» **Task statement**: No picture belongs in the copy. Repeat each line below exactly.

» **Input**:
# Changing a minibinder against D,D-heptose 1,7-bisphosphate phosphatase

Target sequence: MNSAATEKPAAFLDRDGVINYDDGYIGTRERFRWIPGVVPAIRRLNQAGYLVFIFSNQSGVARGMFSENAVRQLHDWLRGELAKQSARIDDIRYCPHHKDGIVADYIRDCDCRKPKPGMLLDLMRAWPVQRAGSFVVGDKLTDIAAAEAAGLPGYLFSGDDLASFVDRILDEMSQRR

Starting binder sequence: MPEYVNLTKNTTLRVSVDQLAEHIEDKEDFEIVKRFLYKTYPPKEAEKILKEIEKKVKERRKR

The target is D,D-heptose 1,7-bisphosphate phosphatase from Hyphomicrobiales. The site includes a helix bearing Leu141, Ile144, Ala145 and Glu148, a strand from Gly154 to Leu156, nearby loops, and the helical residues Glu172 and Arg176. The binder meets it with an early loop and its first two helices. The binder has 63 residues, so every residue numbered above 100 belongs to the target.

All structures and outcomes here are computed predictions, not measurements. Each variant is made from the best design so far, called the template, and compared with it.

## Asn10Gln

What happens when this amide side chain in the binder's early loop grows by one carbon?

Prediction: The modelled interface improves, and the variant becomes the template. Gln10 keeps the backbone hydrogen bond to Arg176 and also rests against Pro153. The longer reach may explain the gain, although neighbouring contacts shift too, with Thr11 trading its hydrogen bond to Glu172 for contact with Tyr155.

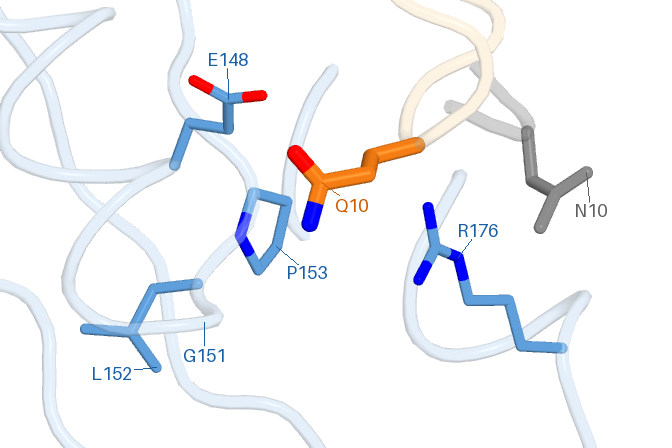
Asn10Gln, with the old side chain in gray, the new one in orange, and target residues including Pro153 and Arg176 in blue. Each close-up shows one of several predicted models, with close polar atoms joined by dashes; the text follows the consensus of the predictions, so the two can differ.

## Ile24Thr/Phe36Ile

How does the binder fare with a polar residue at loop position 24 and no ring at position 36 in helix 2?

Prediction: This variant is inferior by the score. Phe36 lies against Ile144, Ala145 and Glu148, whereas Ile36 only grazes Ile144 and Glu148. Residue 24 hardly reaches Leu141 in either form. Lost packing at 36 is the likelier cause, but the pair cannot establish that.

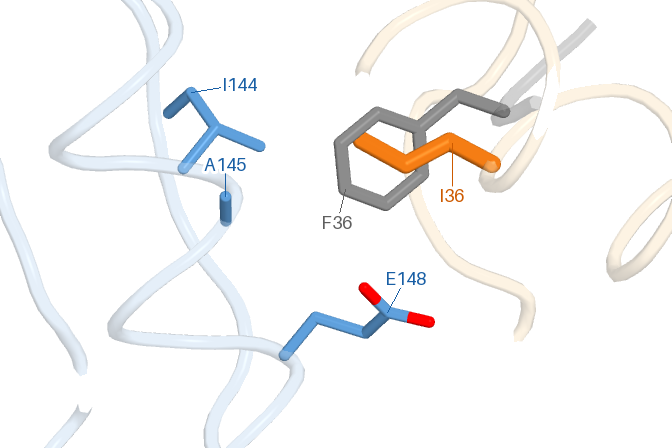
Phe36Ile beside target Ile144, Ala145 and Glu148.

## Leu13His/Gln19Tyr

» **Exercise output**:
# Changing a minibinder against D,D-heptose 1,7-bisphosphate phosphatase

Target sequence: MNSAATEKPAAFLDRDGVINYDDGYIGTRERFRWIPGVVPAIRRLNQAGYLVFIFSNQSGVARGMFSENAVRQLHDWLRGELAKQSARIDDIRYCPHHKDGIVADYIRDCDCRKPKPGMLLDLMRAWPVQRAGSFVVGDKLTDIAAAEAAGLPGYLFSGDDLASFVDRILDEMSQRR

Starting binder sequence: MPEYVNLTKNTTLRVSVDQLAEHIEDKEDFEIVKRFLYKTYPPKEAEKILKEIEKKVKERRKR

The target is D,D-heptose 1,7-bisphosphate phosphatase from Hyphomicrobiales. The site includes a helix bearing Leu141, Ile144, Ala145 and Glu148, a strand from Gly154 to Leu156, nearby loops, and the helical residues Glu172 and Arg176. The binder meets it with an early loop and its first two helices. The binder has 63 residues, so every residue numbered above 100 belongs to the target.

All structures and outcomes here are computed predictions, not measurements. Each variant is made from the best design so far, called the template, and compared with it.

## Asn10Gln

What happens when this amide side chain in the binder's early loop grows by one carbon?

Prediction: The modelled interface improves, and the variant becomes the template. Gln10 keeps the backbone hydrogen bond to Arg176 and also rests against Pro153. The longer reach may explain the gain, although neighbouring contacts shift too, with Thr11 trading its hydrogen bond to Glu172 for contact with Tyr155.

Asn10Gln, with the old side chain in gray, the new one in orange, and target residues including Pro153 and Arg176 in blue. Each close-up shows one of several predicted models, with close polar atoms joined by dashes; the text follows the consensus of the predictions, so the two can differ.

## Ile24Thr/Phe36Ile

How does the binder fare with a polar residue at loop position 24 and no ring at position 36 in helix 2?

Prediction: This variant is inferior by the score. Phe36 lies against Ile144, Ala145 and Glu148, whereas Ile36 only grazes Ile144 and Glu148. Residue 24 hardly reaches Leu141 in either form. Lost packing at 36 is the likelier cause, but the pair cannot establish that.

Phe36Ile beside target Ile144, Ala145 and Glu148.

## Leu13His/Gln19Tyr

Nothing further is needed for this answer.